*TASK PROMPT:*
Pictures are not part of the copy. Set down exactly the lines from the one containing "## Trial 2: Y32R + N59R + F104W" through the last line of the material below.

*DATASET CONTENT:*
----

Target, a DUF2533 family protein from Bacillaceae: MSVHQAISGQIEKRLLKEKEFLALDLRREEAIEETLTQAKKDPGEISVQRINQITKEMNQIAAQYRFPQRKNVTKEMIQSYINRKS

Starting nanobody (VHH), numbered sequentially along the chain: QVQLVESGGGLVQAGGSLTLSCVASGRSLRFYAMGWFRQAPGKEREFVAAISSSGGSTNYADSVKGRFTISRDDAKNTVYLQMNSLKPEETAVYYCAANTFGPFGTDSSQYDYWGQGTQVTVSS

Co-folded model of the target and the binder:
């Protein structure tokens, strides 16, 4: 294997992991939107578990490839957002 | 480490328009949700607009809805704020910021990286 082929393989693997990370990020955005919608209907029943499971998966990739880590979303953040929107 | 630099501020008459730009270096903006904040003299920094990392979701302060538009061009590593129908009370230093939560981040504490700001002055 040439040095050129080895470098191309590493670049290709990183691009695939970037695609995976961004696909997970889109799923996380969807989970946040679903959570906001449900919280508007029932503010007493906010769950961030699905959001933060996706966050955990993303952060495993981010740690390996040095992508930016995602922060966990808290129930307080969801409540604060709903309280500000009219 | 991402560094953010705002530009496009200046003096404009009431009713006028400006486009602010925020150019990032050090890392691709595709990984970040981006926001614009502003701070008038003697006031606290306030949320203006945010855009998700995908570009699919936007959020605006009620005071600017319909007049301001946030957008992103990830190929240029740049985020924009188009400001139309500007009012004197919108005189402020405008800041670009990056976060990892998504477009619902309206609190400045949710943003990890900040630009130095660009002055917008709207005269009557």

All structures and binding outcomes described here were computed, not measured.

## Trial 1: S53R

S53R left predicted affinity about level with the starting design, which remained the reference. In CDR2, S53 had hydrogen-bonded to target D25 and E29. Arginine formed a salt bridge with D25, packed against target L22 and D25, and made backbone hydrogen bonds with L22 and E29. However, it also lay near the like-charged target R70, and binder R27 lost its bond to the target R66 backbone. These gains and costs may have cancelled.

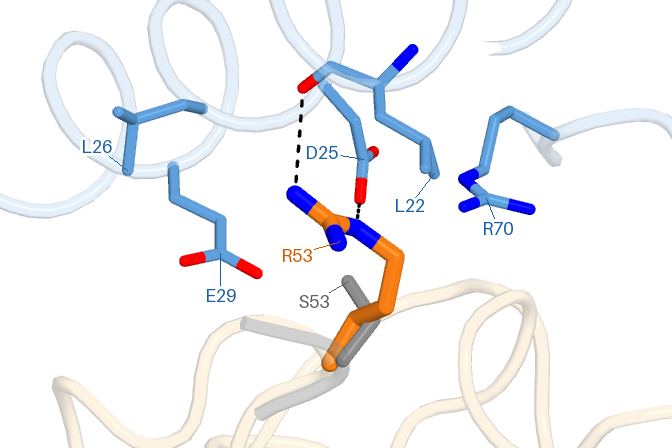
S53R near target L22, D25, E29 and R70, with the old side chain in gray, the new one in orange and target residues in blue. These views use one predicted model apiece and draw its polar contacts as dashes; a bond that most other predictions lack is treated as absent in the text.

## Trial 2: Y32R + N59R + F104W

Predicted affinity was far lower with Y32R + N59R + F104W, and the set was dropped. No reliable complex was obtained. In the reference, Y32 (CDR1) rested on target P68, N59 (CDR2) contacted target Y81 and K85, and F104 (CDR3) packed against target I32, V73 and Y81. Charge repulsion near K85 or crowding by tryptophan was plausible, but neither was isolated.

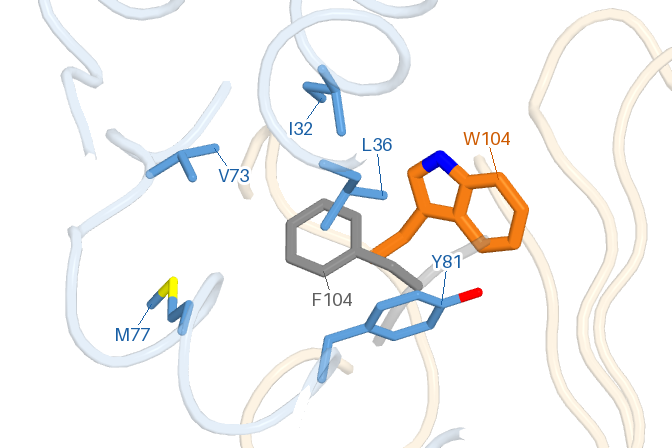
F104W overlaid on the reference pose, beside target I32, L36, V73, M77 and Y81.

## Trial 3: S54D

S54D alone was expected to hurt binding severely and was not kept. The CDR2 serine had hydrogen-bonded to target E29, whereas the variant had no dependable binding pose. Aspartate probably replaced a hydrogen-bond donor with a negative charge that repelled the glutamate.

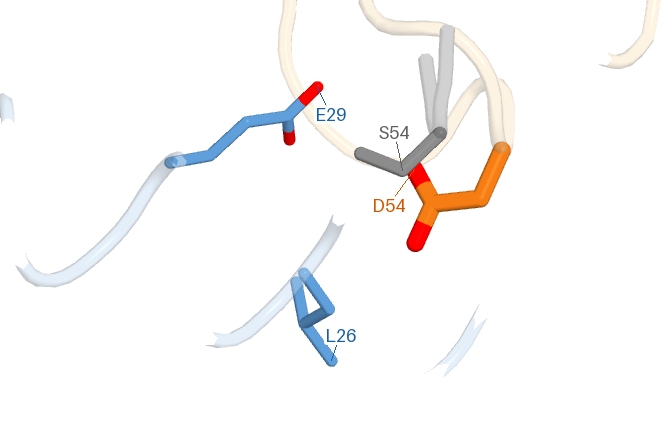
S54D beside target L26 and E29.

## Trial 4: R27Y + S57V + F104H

----

*SOLUTION TO THIS PROBLEM:*
## Trial 2: Y32R + N59R + F104W

Predicted affinity was far lower with Y32R + N59R + F104W, and the set was dropped. No reliable complex was obtained. In the reference, Y32 (CDR1) rested on target P68, N59 (CDR2) contacted target Y81 and K85, and F104 (CDR3) packed against target I32, V73 and Y81. Charge repulsion near K85 or crowding by tryptophan was plausible, but neither was isolated.

F104W overlaid on the reference pose, beside target I32, L36, V73, M77 and Y81.

## Trial 3: S54D

S54D alone was expected to hurt binding severely and was not kept. The CDR2 serine had hydrogen-bonded to target E29, whereas the variant had no dependable binding pose. Aspartate probably replaced a hydrogen-bond donor with a negative charge that repelled the glutamate.

S54D beside target L26 and E29.

## Trial 4: R27Y + S57V + F104H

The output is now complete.